Thermal Decomposition Mechanism of Ammonium Nitrate on the Main Crystal Surface of Ferric Oxide: Experimental and Theoretical Studies.
Qiangqiang LuYiwen HuJun-Qing YangHongyu YangLei XiaoFengqi ZhaoHongxu GaoWei JiangGazi HaoPublished in: Langmuir : the ACS journal of surfaces and colloids (2024)
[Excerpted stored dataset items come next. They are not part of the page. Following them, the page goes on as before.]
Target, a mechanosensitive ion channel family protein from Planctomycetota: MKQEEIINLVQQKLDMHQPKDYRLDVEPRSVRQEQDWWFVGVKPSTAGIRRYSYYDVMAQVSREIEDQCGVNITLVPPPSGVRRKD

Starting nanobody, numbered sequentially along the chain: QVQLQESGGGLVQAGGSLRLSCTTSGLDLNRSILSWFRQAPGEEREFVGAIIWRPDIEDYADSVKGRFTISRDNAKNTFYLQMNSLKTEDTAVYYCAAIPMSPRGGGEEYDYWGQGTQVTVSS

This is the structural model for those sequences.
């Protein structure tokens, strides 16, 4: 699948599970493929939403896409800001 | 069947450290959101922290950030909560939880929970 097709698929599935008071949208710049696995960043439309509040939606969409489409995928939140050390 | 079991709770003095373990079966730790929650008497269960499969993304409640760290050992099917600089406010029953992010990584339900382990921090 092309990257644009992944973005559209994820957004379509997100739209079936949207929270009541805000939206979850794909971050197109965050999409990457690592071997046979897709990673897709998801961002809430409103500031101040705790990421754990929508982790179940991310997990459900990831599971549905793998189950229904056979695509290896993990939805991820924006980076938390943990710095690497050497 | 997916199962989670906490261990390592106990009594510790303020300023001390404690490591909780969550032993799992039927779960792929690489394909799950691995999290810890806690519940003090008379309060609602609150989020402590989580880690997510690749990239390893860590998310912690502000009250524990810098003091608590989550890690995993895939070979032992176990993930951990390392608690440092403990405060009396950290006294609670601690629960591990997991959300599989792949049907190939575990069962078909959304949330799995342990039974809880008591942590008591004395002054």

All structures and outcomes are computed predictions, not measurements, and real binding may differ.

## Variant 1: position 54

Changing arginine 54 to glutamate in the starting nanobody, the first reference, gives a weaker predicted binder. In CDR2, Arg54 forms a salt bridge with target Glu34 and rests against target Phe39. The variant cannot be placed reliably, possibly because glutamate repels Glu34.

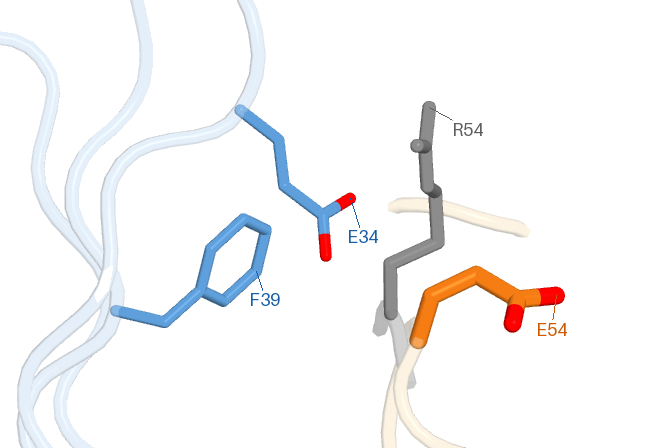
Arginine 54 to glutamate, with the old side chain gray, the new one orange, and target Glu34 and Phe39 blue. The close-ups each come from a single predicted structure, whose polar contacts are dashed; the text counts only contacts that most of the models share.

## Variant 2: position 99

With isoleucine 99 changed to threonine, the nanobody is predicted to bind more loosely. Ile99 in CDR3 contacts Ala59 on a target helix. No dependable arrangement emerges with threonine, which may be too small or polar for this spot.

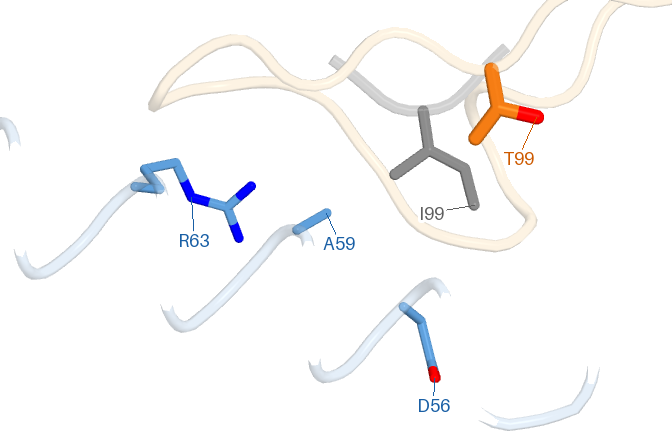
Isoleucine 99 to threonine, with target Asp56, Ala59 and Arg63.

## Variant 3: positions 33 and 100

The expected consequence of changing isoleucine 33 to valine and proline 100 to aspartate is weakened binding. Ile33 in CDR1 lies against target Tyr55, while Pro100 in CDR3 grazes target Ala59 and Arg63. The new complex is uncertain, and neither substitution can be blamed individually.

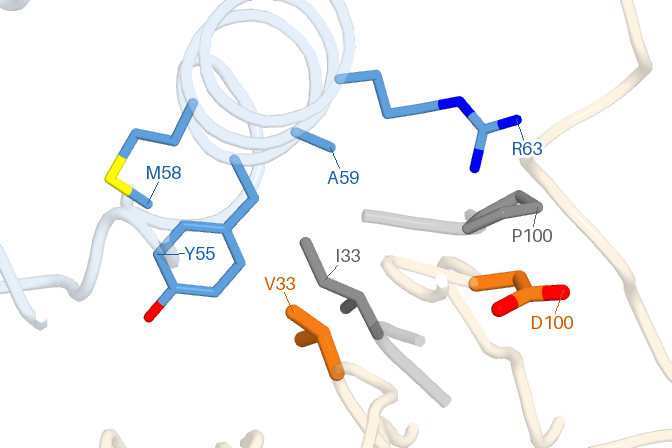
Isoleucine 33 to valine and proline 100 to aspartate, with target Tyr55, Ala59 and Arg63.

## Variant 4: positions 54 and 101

Understanding the decomposition process of ammonium nitrate (AN) on catalyst surfaces is crucial for the development of practical and efficient catalysts in AN-based propellants. In this study, two types of nano-Fe 2 O 3 catalysts were synthesized: spherical particles with high-exposure (104) facets and flaky particles with high-exposure (110) facets. Through thermal analysis and particle size analysis, it was found that the nanosheet-Fe 2 O 3 catalyst achieved more complete AN decomposition despite having a larger average particle size compared to nanosphere-Fe 2 O 3 . Subsequently, the effects of AN pyrolysis on the (110) and (104) facets were investigated by theoretical simulations. Through studying the interaction between AN and crystal facets, it was determined that the electron transfer efficiency on the (110) facet is stronger compared to that on the (104) facet. Additionally, the free-energy step diagrams for the reaction of the AN molecule on the two facets were calculated with the DFT + U method. Comparative analysis led us to conclude that the (110) facet of α-Fe 2 O 3 is more favorable for AN pyrolysis compared to the (104) facet. Our study seeks to deepen the understanding of the mechanism underlying AN pyrolysis and present new ideas for the development of effective catalysts in AN pyrolysis.